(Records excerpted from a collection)
<<<<

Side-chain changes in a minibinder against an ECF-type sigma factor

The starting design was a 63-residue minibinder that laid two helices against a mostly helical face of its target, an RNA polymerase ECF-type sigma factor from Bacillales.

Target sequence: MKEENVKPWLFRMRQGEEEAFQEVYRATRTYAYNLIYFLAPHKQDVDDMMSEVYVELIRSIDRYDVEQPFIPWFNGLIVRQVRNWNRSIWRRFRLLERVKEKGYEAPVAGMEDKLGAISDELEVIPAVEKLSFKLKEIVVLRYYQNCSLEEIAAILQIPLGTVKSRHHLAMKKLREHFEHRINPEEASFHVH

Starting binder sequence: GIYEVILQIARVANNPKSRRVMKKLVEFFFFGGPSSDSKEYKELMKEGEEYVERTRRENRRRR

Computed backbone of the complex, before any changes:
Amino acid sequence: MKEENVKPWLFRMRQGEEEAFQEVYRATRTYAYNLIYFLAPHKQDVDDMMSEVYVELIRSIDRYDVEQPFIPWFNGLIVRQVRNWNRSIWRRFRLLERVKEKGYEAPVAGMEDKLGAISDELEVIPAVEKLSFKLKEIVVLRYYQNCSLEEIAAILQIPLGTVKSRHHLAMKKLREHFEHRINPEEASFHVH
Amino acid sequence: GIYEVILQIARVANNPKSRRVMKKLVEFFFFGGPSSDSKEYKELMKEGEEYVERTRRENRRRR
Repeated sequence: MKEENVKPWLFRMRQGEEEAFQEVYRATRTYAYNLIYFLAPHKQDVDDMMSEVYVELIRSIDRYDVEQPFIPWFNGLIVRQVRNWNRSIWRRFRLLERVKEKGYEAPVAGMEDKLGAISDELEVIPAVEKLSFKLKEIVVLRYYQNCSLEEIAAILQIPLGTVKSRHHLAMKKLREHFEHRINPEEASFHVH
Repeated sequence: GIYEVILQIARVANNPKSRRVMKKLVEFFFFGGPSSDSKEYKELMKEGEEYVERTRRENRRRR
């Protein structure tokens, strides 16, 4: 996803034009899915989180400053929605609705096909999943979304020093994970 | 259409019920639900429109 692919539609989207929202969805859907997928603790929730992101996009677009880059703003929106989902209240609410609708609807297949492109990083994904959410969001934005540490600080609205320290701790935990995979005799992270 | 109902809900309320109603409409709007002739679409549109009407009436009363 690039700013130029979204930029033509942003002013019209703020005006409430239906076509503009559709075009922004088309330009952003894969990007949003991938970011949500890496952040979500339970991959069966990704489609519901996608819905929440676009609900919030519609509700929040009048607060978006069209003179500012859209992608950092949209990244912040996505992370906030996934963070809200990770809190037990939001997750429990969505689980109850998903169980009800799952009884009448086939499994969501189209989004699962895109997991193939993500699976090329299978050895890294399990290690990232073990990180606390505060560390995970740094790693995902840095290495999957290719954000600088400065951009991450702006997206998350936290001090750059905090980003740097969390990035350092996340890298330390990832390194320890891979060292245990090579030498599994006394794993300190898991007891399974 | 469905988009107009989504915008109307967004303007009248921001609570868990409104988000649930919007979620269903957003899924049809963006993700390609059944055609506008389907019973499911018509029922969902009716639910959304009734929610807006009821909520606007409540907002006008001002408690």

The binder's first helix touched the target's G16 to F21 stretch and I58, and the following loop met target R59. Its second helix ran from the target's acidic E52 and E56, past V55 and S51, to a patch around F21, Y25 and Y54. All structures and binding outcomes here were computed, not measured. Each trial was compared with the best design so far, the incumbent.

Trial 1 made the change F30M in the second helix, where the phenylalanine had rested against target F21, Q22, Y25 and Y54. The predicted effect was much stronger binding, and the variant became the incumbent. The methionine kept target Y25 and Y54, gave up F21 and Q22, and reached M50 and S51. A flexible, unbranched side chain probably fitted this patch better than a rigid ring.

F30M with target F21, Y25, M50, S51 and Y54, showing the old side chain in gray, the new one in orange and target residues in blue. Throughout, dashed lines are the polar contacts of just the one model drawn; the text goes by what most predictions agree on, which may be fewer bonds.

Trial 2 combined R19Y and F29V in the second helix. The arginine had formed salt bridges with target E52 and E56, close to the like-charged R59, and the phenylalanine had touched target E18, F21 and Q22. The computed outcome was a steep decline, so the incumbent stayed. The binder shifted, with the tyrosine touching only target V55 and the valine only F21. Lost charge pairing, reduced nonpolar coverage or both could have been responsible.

>>>>

_TO DO_
Copy every line above exactly.

_EXERCISE ANSWER_
Side-chain changes in a minibinder against an ECF-type sigma factor

The starting design was a 63-residue minibinder that laid two helices against a mostly helical face of its target, an RNA polymerase ECF-type sigma factor from Bacillales.

Target sequence: MKEENVKPWLFRMRQGEEEAFQEVYRATRTYAYNLIYFLAPHKQDVDDMMSEVYVELIRSIDRYDVEQPFIPWFNGLIVRQVRNWNRSIWRRFRLLERVKEKGYEAPVAGMEDKLGAISDELEVIPAVEKLSFKLKEIVVLRYYQNCSLEEIAAILQIPLGTVKSRHHLAMKKLREHFEHRINPEEASFHVH

Starting binder sequence: GIYEVILQIARVANNPKSRRVMKKLVEFFFFGGPSSDSKEYKELMKEGEEYVERTRRENRRRR

Computed backbone of the complex, before any changes:
Amino acid sequence: MKEENVKPWLFRMRQGEEEAFQEVYRATRTYAYNLIYFLAPHKQDVDDMMSEVYVELIRSIDRYDVEQPFIPWFNGLIVRQVRNWNRSIWRRFRLLERVKEKGYEAPVAGMEDKLGAISDELEVIPAVEKLSFKLKEIVVLRYYQNCSLEEIAAILQIPLGTVKSRHHLAMKKLREHFEHRINPEEASFHVH
Amino acid sequence: GIYEVILQIARVANNPKSRRVMKKLVEFFFFGGPSSDSKEYKELMKEGEEYVERTRRENRRRR
Repeated sequence: MKEENVKPWLFRMRQGEEEAFQEVYRATRTYAYNLIYFLAPHKQDVDDMMSEVYVELIRSIDRYDVEQPFIPWFNGLIVRQVRNWNRSIWRRFRLLERVKEKGYEAPVAGMEDKLGAISDELEVIPAVEKLSFKLKEIVVLRYYQNCSLEEIAAILQIPLGTVKSRHHLAMKKLREHFEHRINPEEASFHVH
Repeated sequence: GIYEVILQIARVANNPKSRRVMKKLVEFFFFGGPSSDSKEYKELMKEGEEYVERTRRENRRRR
């Protein structure tokens, strides 16, 4: 996803034009899915989180400053929605609705096909999943979304020093994970 | 259409019920639900429109 692919539609989207929202969805859907997928603790929730992101996009677009880059703003929106989902209240609410609708609807297949492109990083994904959410969001934005540490600080609205320290701790935990995979005799992270 | 109902809900309320109603409409709007002739679409549109009407009436009363 690039700013130029979204930029033509942003002013019209703020005006409430239906076509503009559709075009922004088309330009952003894969990007949003991938970011949500890496952040979500339970991959069966990704489609519901996608819905929440676009609900919030519609509700929040009048607060978006069209003179500012859209992608950092949209990244912040996505992370906030996934963070809200990770809190037990939001997750429990969505689980109850998903169980009800799952009884009448086939499994969501189209989004699962895109997991193939993500699976090329299978050895890294399990290690990232073990990180606390505060560390995970740094790693995902840095290495999957290719954000600088400065951009991450702006997206998350936290001090750059905090980003740097969390990035350092996340890298330390990832390194320890891979060292245990090579030498599994006394794993300190898991007891399974 | 469905988009107009989504915008109307967004303007009248921001609570868990409104988000649930919007979620269903957003899924049809963006993700390609059944055609506008389907019973499911018509029922969902009716639910959304009734929610807006009821909520606007409540907002006008001002408690």

The binder's first helix touched the target's G16 to F21 stretch and I58, and the following loop met target R59. Its second helix ran from the target's acidic E52 and E56, past V55 and S51, to a patch around F21, Y25 and Y54. All structures and binding outcomes here were computed, not measured. Each trial was compared with the best design so far, the incumbent.

Trial 1 made the change F30M in the second helix, where the phenylalanine had rested against target F21, Q22, Y25 and Y54. The predicted effect was much stronger binding, and the variant became the incumbent. The methionine kept target Y25 and Y54, gave up F21 and Q22, and reached M50 and S51. A flexible, unbranched side chain probably fitted this patch better than a rigid ring.

F30M with target F21, Y25, M50, S51 and Y54, showing the old side chain in gray, the new one in orange and target residues in blue. Throughout, dashed lines are the polar contacts of just the one model drawn; the text goes by what most predictions agree on, which may be fewer bonds.

Trial 2 combined R19Y and F29V in the second helix. The arginine had formed salt bridges with target E52 and E56, close to the like-charged R59, and the phenylalanine had touched target E18, F21 and Q22. The computed outcome was a steep decline, so the incumbent stayed. The binder shifted, with the tyrosine touching only target V55 and the valine only F21. Lost charge pairing, reduced nonpolar coverage or both could have been responsible.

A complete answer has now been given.